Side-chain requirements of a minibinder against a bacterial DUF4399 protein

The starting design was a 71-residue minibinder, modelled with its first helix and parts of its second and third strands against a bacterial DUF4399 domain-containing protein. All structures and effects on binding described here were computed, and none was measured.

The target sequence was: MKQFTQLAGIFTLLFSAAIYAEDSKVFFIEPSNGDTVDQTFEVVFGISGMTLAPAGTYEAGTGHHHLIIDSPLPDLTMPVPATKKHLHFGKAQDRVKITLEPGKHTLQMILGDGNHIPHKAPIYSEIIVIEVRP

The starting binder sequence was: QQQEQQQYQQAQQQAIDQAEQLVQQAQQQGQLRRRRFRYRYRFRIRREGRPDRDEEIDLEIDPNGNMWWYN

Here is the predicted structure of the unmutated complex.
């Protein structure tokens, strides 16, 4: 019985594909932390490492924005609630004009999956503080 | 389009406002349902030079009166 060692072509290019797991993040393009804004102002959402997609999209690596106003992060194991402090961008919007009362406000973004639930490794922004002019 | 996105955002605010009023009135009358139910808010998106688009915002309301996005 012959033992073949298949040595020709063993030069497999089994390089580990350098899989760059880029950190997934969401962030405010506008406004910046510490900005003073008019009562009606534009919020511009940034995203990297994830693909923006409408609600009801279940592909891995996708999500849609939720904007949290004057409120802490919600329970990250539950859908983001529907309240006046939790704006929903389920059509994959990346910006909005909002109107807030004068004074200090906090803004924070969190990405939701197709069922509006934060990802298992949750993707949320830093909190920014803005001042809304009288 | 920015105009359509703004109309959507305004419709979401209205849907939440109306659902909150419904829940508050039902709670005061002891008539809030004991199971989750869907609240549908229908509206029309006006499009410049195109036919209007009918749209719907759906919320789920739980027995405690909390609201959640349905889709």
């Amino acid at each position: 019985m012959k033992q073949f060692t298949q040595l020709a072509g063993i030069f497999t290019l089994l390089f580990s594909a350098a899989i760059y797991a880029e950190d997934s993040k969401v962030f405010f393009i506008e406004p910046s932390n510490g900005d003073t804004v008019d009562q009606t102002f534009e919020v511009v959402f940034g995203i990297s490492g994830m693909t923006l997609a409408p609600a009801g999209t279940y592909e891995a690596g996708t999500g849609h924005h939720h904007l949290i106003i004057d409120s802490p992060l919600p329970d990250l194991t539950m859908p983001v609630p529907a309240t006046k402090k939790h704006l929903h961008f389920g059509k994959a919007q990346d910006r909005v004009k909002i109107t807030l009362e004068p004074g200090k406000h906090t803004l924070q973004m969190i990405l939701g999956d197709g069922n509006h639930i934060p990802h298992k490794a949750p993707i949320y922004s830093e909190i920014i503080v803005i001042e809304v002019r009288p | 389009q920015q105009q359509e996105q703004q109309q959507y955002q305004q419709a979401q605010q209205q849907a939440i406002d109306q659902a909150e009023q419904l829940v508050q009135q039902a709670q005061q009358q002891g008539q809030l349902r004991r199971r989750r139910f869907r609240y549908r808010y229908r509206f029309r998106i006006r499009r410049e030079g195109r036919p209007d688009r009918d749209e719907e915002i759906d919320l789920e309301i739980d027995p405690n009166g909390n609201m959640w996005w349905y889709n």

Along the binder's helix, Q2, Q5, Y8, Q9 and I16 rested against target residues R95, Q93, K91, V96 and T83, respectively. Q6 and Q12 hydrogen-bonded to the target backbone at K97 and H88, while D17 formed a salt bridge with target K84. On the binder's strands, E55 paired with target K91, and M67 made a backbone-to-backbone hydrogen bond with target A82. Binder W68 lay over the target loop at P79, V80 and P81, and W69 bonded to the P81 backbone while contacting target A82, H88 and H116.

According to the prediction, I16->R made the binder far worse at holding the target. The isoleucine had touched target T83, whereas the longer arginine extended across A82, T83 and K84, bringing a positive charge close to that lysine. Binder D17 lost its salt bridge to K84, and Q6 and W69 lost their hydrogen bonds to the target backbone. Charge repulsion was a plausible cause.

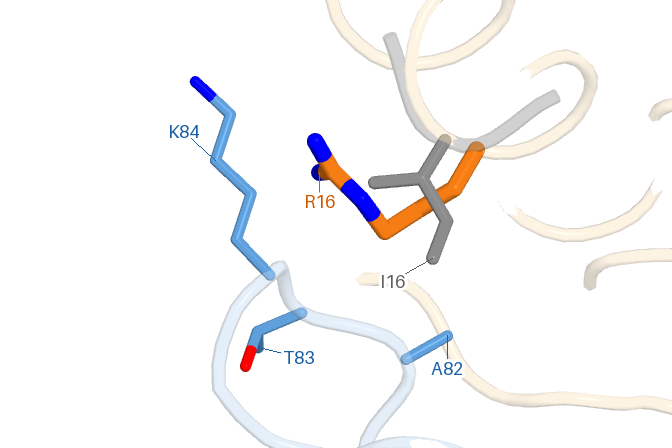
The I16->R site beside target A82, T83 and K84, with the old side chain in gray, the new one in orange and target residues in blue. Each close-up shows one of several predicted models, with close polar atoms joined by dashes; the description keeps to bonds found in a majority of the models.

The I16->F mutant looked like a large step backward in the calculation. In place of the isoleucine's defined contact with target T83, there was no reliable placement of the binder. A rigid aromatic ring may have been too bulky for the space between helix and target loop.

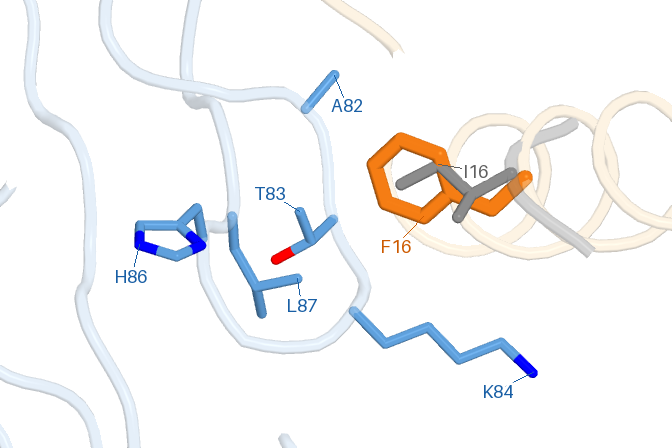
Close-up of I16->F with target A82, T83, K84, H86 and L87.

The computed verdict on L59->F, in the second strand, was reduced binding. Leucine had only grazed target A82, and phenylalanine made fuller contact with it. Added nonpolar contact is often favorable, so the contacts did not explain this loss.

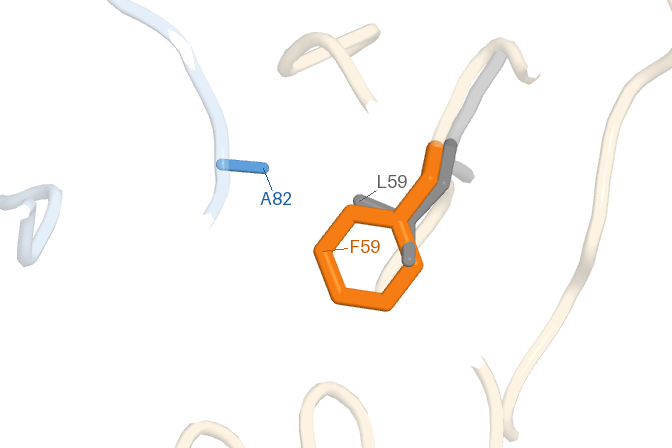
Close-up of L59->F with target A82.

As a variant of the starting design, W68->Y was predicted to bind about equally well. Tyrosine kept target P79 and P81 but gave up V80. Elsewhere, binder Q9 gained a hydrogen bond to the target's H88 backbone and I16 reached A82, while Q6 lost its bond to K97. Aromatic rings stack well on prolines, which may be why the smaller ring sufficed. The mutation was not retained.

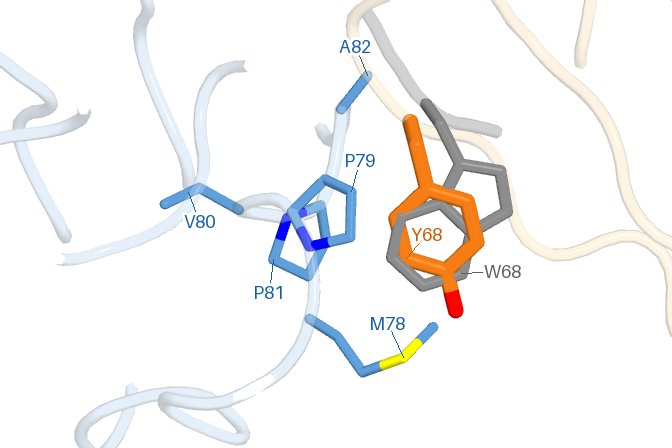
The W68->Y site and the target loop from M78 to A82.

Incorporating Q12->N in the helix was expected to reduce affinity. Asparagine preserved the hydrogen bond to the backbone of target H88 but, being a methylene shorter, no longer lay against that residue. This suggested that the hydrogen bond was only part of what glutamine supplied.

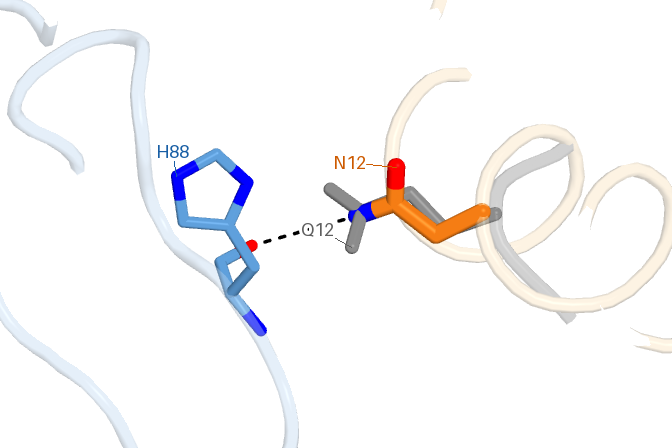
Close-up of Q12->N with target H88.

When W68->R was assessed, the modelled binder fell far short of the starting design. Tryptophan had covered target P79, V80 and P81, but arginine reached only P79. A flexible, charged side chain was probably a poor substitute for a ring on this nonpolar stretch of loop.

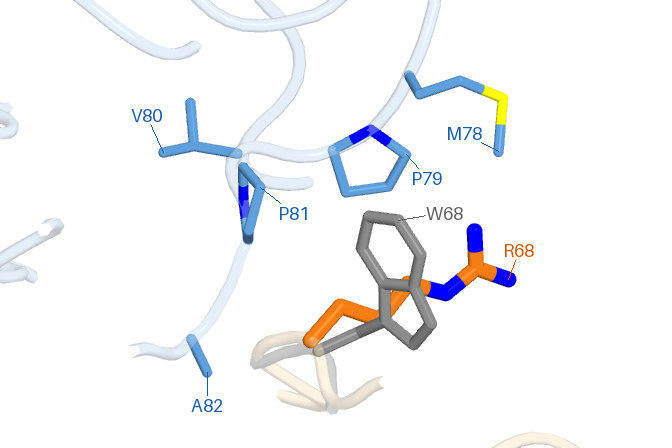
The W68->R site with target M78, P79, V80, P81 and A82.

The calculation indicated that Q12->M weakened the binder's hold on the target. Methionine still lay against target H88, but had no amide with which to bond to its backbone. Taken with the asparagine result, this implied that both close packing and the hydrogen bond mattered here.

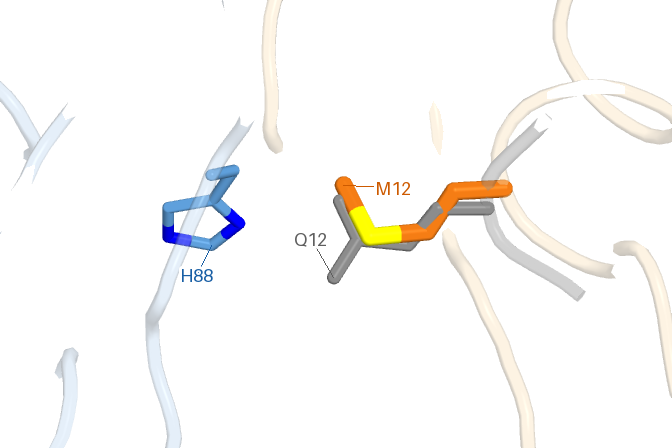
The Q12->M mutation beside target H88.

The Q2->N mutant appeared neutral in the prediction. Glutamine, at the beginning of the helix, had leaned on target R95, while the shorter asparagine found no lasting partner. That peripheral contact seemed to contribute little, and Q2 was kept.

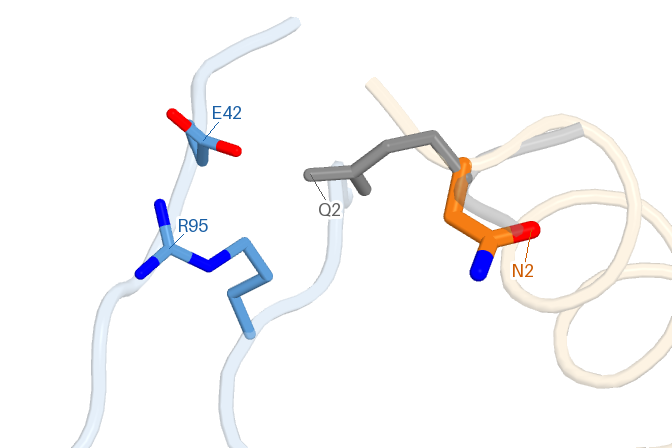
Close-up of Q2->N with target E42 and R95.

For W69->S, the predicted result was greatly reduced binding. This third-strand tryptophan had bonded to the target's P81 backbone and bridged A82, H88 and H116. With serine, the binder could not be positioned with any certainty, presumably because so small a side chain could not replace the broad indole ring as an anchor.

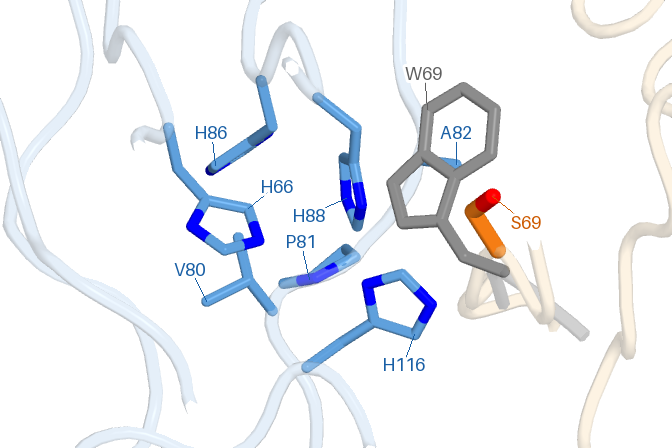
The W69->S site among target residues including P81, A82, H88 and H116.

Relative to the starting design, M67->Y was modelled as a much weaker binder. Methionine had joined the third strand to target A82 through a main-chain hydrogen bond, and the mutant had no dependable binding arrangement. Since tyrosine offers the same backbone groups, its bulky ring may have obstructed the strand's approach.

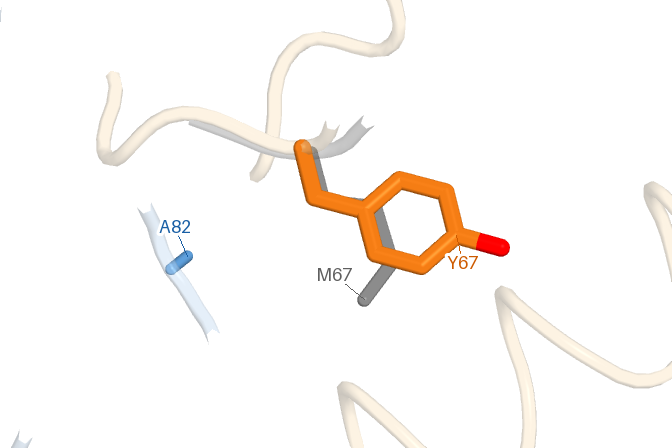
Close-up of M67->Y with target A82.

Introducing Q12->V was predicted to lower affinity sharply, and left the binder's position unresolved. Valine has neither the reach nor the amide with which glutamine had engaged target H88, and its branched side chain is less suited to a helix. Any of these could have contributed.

^^^^

**Task directions**
Taking the records above, print only and exactly the lines from the line with "The Q12->M mutation beside target H88." to the line with "Close-up of M67->Y with target A82.", both kept, and exclude pictures.

**Output for this task**
The Q12->M mutation beside target H88.

The Q2->N mutant appeared neutral in the prediction. Glutamine, at the beginning of the helix, had leaned on target R95, while the shorter asparagine found no lasting partner. That peripheral contact seemed to contribute little, and Q2 was kept.

Close-up of Q2->N with target E42 and R95.

For W69->S, the predicted result was greatly reduced binding. This third-strand tryptophan had bonded to the target's P81 backbone and bridged A82, H88 and H116. With serine, the binder could not be positioned with any certainty, presumably because so small a side chain could not replace the broad indole ring as an anchor.

The W69->S site among target residues including P81, A82, H88 and H116.

Relative to the starting design, M67->Y was modelled as a much weaker binder. Methionine had joined the third strand to target A82 through a main-chain hydrogen bond, and the mutant had no dependable binding arrangement. Since tyrosine offers the same backbone groups, its bulky ring may have obstructed the strand's approach.

Close-up of M67->Y with target A82.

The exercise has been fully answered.